Panté N
Rosenstiel Basic Medical Sciences Research Center, Brandeis University, Waltham, Massachusetts 02254.
J Struct Biol. 1994 Sep-Oct;113(2):148-63. doi: 10.1006/jsbi.1994.1047.
Paramyosin is the main structural component of the thick filament of molluscan smooth muscles. These filaments consist of a large paracrystalline core of paramyosin with myosin arranged on its surface. The detailed molecular packing of paramyosin in the core and the array of myosin on the surface of the paramyosin core remain unknown. An unsolved problem is the polarity of the paramyosin molecules within these thick filaments (i.e., it is not known whether the paramyosin molecules assemble with their NH2-terminal ends pointing toward the center or toward the end of the thick filament). Here a method to distinguish between the NH2- and the COOH-terminal ends of the paramyosin molecule by electron microscopy is described and used to determine their polarity in synthetic paracrystalline arrays. This method consists of labeling the cysteine residues of paramyosin molecules with the avidin-biotin system developed by Sutoh et al. (1984). Accordingly, the sulfhydryl groups of paramyosin--isolated from the anterior byssus retractor muscle (ABRM) of Mytilus edulis--were modified with maleimide-biotin, and the biotinylated thiols were visualized in the electron microscope after glycerol spraying/rotary metal shadowing by attaching monomeric avidin to them. Avidin-biotin labeling of the native molecule and its carboxypeptidase fragments revealed that ABRM paramyosin contains one pair of cysteine at its NH2-terminal end and one pair at approximately 30 nm from its COOH-terminal end. Synthetic paracrystalline arrays of paramyosin with known axial arrangement were also labeled with the avidin-biotin system. The location of the bound avidin in these paracrystals indicated the polarity of paramyosin in these arrays. The polarity was also determined by comparison of the transverse band-like staining pattern of paracrystals of alpha-paramyosin (intact protein) and beta-paramyosin (a proteolytically cleaved alpha-paramyosin that has lost a small segment at its COOH-terminal end). Both methods revealed that paramyosin assembles with its NH2-terminal end pointing toward the center of the paracrystals. The implications of this result for the polarity of paramyosin in the native filament core, and for the arrangement of myosin on the surface of molluscan thick filaments, are discussed.

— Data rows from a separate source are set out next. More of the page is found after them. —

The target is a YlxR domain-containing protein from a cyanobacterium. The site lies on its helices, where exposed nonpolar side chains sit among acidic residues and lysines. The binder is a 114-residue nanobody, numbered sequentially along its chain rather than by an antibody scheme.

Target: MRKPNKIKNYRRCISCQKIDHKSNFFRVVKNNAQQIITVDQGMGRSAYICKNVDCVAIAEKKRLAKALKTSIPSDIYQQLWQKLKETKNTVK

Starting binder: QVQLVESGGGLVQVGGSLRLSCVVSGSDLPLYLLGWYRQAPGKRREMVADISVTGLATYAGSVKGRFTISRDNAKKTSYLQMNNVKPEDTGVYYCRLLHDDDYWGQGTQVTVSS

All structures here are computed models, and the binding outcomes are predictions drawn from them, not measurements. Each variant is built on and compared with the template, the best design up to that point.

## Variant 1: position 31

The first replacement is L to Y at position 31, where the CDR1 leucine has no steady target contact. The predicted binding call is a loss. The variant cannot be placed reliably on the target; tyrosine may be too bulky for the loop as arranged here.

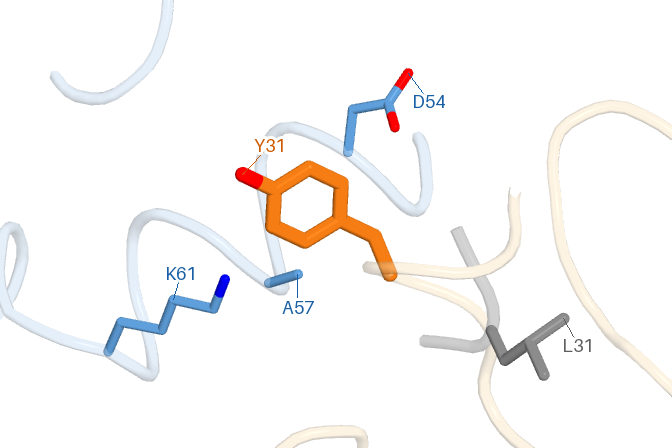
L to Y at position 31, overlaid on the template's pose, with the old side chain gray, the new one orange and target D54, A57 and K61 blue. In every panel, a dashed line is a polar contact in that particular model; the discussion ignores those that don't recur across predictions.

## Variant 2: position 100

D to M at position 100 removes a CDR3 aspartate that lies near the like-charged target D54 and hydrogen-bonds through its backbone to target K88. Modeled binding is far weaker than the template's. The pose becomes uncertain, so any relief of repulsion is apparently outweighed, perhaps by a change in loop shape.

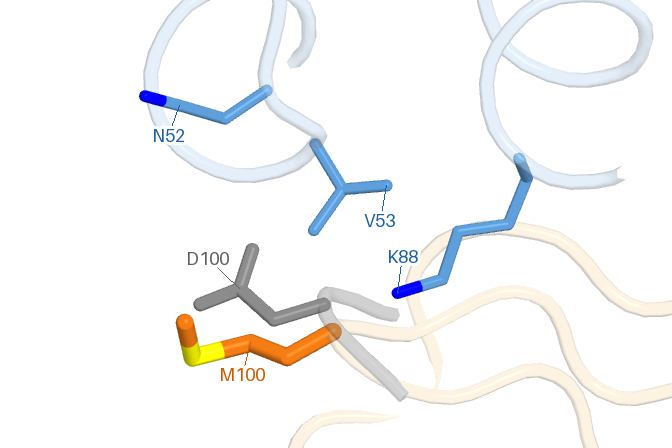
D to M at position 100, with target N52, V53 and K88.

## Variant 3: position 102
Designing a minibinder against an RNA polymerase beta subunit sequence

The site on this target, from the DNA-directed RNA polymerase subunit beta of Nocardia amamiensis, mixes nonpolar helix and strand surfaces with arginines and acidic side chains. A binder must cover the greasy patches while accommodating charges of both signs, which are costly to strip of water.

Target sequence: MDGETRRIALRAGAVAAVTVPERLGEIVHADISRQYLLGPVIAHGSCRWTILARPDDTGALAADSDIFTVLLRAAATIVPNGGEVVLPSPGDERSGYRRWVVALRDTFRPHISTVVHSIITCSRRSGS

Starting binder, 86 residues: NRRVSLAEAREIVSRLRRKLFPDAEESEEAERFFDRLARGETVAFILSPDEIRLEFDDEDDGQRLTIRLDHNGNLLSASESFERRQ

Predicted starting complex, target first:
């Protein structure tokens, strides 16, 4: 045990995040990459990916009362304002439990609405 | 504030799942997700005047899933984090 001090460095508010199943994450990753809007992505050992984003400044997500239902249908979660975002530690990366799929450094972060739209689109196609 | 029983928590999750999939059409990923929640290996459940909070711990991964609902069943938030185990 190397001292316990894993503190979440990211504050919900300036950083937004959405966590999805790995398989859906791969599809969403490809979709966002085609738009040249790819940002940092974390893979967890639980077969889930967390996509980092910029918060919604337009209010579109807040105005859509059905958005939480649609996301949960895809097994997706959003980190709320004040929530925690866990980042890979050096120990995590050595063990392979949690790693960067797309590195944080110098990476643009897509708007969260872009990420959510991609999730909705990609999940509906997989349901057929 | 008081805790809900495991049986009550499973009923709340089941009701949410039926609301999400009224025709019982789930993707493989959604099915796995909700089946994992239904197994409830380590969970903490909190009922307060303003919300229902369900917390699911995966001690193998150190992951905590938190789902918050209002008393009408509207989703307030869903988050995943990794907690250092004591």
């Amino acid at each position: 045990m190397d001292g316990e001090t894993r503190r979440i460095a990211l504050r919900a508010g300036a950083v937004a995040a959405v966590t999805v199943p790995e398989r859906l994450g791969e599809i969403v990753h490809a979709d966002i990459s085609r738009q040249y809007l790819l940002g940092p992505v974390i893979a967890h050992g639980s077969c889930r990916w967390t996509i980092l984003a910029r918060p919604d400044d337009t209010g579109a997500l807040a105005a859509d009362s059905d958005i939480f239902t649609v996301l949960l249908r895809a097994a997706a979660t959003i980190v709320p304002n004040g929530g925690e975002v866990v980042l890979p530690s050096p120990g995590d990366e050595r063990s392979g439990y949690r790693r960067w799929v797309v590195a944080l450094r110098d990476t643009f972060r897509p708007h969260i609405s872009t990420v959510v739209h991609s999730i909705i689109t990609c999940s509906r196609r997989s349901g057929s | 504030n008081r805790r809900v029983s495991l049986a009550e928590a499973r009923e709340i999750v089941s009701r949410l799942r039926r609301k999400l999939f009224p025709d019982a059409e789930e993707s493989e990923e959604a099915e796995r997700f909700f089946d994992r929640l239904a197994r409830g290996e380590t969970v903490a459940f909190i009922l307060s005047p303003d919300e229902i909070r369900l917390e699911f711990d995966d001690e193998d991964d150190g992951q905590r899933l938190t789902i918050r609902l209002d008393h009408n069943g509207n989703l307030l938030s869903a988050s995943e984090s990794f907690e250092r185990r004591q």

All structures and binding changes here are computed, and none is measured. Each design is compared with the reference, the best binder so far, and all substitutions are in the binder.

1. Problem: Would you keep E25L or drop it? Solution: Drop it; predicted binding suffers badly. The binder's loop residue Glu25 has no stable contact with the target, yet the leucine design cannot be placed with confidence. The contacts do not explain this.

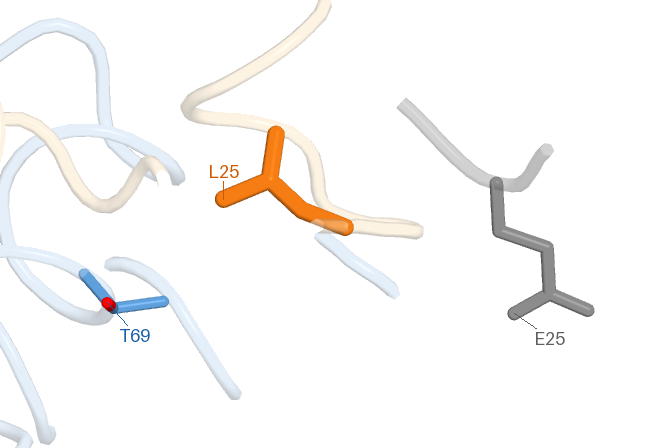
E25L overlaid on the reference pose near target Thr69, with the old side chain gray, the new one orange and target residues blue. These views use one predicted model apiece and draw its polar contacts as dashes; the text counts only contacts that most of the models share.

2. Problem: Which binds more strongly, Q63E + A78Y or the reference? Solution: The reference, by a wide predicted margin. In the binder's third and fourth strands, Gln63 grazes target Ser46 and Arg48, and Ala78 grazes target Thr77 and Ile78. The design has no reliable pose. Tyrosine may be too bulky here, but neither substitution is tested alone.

副肌球蛋白是软体动物平滑肌粗肌丝的主要结构成分。这些肌丝由一个大的副肌球蛋白副晶状核心组成,肌球蛋白排列在其表面。副肌球蛋白在核心中的详细分子堆积以及副肌球蛋白核心表面的肌球蛋白排列仍然未知。一个尚未解决的问题是这些粗肌丝中副肌球蛋白分子的极性(即,不知道副肌球蛋白分子组装时其NH2末端是指向中心还是指向粗肌丝的末端)。本文描述了一种通过电子显微镜区分副肌球蛋白分子的NH2末端和COOH末端的方法,并用于确定其在合成副晶状阵列中的极性。该方法包括用Sutoh等人(1984年)开发的抗生物素蛋白-生物素系统标记副肌球蛋白分子的半胱氨酸残基。因此,从紫贻贝的前足丝收缩肌(ABRM)中分离出的副肌球蛋白的巯基用马来酰亚胺-生物素进行修饰,通过将单体抗生物素蛋白附着到生物素化的硫醇上,在甘油喷雾/旋转金属阴影处理后在电子显微镜下观察生物素化的硫醇。天然分子及其羧肽酶片段经抗生物素蛋白-生物素标记显示,ABRM副肌球蛋白在其NH2末端含有一对半胱氨酸,在距其COOH末端约30 nm处含有一对半胱氨酸。具有已知轴向排列的副肌球蛋白合成副晶状阵列也用抗生物素蛋白-生物素系统进行标记。这些副晶体中结合的抗生物素蛋白的位置表明了这些阵列中副肌球蛋白的极性。通过比较α-副肌球蛋白(完整蛋白)和β-副肌球蛋白(一种在COOH末端失去一小段的蛋白水解切割的α-副肌球蛋白)副晶体的横向带状染色模式也确定了极性。两种方法都表明,副肌球蛋白组装时其NH2末端指向副晶体的中心。讨论了该结果对天然肌丝核心中副肌球蛋白极性以及软体动物粗肌丝表面肌球蛋白排列的影响。